▸ **WHAT IS REQUIRED**: Please report every line of the listing below that has the word "while" in it.

▸ **PROVIDED RECORDS**:
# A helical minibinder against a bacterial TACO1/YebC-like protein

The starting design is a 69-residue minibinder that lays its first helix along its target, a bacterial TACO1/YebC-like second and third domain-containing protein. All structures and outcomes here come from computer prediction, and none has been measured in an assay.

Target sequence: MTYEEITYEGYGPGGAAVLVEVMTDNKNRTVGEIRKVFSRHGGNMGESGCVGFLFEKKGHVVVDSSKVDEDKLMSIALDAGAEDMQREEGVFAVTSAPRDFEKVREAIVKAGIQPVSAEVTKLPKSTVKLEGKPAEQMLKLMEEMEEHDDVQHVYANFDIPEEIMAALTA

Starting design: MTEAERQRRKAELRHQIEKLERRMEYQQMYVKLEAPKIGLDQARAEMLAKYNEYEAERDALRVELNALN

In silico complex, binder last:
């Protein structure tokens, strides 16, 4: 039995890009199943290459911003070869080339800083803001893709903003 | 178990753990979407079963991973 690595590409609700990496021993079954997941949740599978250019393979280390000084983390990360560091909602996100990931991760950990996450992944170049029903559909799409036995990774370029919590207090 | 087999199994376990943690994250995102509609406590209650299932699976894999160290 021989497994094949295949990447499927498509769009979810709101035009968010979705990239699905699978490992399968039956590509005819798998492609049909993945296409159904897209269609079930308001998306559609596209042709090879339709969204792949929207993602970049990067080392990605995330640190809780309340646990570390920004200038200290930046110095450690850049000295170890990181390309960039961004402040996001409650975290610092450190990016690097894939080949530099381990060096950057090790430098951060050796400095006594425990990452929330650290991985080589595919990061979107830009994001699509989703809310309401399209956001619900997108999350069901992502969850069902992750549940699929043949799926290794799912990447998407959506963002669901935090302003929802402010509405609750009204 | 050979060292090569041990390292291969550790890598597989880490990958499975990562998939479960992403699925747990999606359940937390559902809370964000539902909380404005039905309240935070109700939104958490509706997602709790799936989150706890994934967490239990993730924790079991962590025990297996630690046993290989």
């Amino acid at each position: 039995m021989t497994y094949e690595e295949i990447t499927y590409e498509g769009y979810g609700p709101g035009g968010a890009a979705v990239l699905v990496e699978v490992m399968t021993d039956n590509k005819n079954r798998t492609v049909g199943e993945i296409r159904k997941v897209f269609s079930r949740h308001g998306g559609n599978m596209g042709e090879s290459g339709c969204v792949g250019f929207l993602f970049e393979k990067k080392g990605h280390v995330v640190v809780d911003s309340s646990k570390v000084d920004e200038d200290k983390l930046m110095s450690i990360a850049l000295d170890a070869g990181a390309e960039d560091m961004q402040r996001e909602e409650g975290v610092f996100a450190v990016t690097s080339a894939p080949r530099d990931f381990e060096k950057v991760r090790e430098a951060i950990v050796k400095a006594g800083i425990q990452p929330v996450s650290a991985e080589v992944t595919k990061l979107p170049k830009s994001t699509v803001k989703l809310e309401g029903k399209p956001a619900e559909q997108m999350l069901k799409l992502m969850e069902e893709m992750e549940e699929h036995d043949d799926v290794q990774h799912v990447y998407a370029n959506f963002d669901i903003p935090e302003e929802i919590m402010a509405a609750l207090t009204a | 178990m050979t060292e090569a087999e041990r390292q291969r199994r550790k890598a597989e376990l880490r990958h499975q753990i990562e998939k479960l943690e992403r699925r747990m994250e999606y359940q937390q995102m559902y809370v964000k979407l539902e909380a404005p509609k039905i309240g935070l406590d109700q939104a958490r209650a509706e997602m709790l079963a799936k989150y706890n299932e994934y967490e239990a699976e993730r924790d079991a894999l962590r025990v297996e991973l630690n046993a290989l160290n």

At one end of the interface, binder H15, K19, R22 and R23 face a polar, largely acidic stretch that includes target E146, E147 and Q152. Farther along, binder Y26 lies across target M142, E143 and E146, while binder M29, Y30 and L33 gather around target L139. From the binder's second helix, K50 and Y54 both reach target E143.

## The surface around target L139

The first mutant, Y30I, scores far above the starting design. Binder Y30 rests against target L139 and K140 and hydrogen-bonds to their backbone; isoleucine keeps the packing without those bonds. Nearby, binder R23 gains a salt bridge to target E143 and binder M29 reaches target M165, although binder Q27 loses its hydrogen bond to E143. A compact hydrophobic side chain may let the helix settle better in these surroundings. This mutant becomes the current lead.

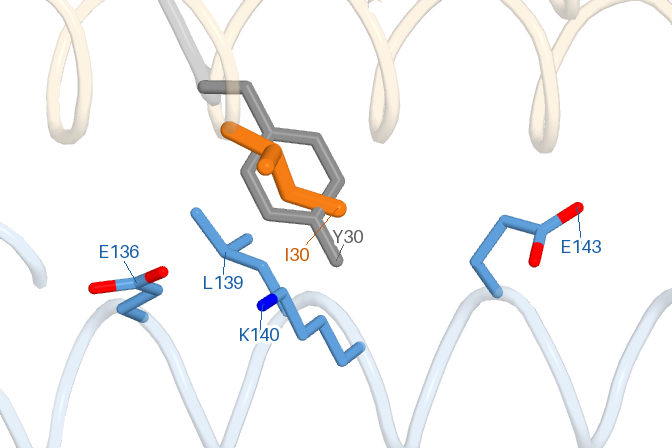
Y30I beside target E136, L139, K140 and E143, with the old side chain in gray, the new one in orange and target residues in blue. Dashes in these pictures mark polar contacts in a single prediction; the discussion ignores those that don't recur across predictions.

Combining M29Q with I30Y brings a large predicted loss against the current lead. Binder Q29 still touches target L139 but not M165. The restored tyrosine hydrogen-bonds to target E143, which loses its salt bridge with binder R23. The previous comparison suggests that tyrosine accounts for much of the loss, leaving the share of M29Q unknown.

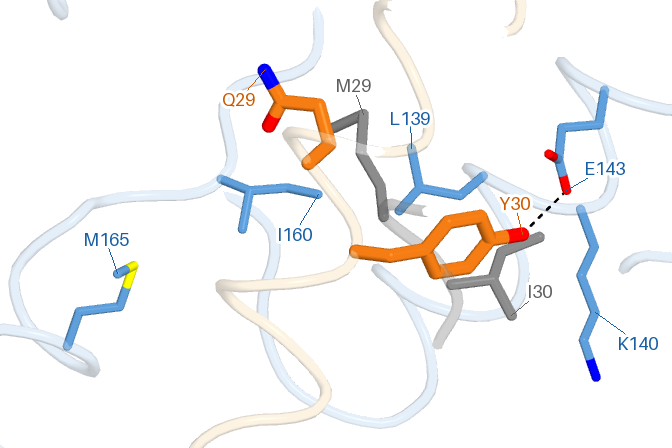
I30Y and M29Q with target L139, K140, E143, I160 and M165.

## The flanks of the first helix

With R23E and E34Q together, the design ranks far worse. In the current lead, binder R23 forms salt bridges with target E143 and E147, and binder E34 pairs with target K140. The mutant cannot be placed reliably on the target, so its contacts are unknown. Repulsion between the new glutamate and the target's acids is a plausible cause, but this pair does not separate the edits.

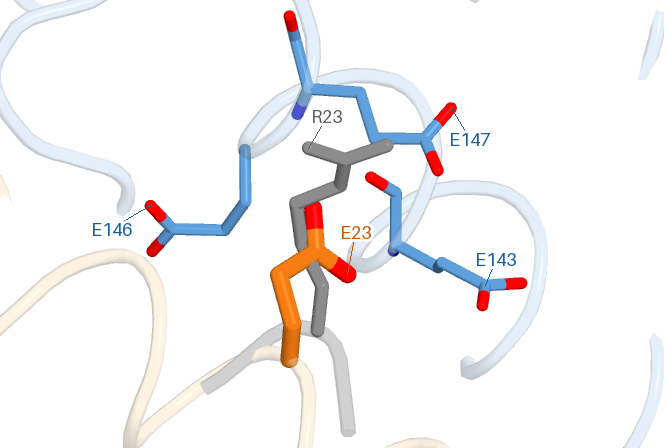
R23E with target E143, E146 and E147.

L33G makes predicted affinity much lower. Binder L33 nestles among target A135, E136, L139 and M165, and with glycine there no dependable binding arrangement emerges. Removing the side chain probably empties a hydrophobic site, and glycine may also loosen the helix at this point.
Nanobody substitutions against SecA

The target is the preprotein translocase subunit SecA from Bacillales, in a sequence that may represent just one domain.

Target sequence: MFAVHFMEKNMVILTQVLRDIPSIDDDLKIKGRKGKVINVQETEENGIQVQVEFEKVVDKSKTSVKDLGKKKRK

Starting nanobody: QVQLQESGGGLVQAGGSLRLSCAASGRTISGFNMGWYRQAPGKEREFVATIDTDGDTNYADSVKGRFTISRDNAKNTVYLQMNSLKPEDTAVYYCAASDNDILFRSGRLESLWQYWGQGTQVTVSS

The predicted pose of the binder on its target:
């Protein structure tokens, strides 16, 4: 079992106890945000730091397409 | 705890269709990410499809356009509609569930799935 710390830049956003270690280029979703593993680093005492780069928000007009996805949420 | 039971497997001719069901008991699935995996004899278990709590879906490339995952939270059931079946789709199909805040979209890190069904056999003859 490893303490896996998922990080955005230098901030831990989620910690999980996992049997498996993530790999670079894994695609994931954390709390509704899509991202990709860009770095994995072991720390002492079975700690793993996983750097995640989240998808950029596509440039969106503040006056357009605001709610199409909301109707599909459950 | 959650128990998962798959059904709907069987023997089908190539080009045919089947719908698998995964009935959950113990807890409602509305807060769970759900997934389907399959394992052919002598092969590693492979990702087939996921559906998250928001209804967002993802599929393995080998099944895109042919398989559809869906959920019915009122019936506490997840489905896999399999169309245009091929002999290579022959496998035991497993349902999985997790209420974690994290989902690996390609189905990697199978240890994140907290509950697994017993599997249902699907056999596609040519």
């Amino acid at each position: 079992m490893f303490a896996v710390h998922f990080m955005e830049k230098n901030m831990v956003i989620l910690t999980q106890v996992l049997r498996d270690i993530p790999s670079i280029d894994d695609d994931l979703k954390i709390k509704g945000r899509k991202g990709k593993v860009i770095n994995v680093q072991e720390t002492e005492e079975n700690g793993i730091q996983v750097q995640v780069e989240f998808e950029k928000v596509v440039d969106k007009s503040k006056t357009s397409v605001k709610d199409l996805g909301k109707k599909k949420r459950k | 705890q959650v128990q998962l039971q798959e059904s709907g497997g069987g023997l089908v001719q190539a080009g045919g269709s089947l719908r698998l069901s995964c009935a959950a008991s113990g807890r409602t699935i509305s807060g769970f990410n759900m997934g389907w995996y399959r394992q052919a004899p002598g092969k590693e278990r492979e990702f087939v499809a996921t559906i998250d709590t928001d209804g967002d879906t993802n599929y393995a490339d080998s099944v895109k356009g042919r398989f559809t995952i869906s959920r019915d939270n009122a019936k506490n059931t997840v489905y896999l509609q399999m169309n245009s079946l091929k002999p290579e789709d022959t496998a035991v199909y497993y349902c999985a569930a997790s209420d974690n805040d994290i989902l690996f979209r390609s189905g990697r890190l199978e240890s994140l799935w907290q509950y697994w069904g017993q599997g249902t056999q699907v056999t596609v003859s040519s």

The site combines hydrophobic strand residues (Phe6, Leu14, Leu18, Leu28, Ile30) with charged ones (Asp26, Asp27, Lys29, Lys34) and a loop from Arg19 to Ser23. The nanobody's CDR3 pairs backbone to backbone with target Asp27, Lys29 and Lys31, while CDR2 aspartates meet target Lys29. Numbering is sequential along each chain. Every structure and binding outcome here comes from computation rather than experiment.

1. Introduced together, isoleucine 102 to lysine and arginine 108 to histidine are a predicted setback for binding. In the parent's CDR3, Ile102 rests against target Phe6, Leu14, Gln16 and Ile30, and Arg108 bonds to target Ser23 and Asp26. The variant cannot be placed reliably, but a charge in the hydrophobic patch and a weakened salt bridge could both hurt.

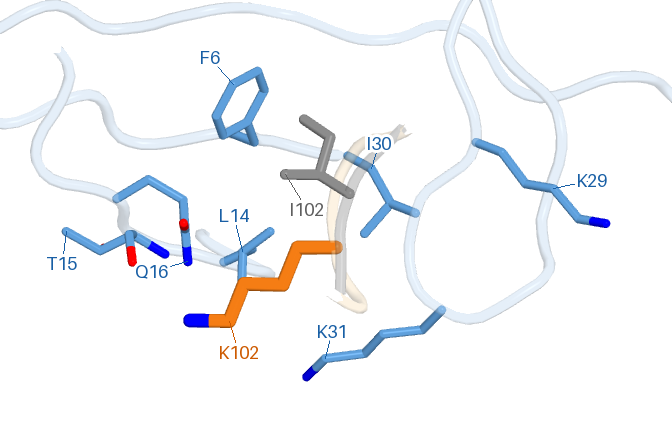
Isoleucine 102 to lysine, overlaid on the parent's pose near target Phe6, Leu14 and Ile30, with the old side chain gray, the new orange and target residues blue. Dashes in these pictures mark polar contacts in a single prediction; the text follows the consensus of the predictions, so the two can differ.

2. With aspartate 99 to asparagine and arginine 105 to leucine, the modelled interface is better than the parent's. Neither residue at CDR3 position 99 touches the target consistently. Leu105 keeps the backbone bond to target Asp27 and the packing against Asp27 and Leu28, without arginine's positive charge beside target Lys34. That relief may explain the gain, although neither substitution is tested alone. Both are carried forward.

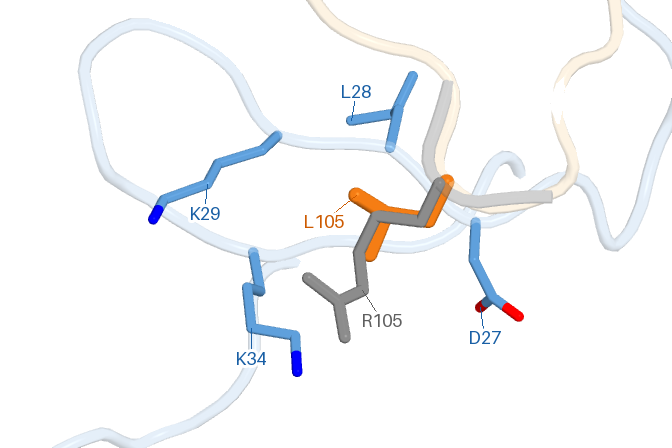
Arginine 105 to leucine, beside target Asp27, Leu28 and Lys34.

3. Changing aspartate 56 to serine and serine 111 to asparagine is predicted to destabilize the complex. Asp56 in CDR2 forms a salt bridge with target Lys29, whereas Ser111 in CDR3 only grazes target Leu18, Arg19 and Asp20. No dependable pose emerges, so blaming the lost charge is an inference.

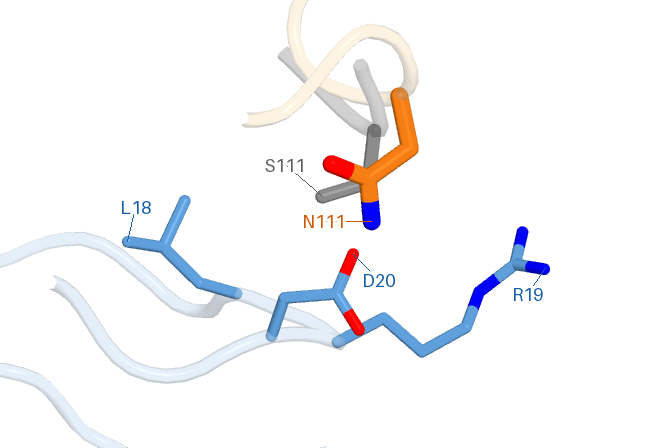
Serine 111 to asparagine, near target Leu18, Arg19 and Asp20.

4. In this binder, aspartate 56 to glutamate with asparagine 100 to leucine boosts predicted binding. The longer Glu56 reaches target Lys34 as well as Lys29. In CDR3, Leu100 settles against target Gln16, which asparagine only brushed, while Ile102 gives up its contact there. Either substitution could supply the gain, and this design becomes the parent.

▸ **TASK RESPONSE**:
At one end of the interface, binder H15, K19, R22 and R23 face a polar, largely acidic stretch that includes target E146, E147 and Q152. Farther along, binder Y26 lies across target M142, E143 and E146, while binder M29, Y30 and L33 gather around target L139. From the binder's second helix, K50 and Y54 both reach target E143.
The site combines hydrophobic strand residues (Phe6, Leu14, Leu18, Leu28, Ile30) with charged ones (Asp26, Asp27, Lys29, Lys34) and a loop from Arg19 to Ser23. The nanobody's CDR3 pairs backbone to backbone with target Asp27, Lys29 and Lys31, while CDR2 aspartates meet target Lys29. Numbering is sequential along each chain. Every structure and binding outcome here comes from computation rather than experiment.
4. In this binder, aspartate 56 to glutamate with asparagine 100 to leucine boosts predicted binding. The longer Glu56 reaches target Lys34 as well as Lys29. In CDR3, Leu100 settles against target Gln16, which asparagine only brushed, while Ile102 gives up its contact there. Either substitution could supply the gain, and this design becomes the parent.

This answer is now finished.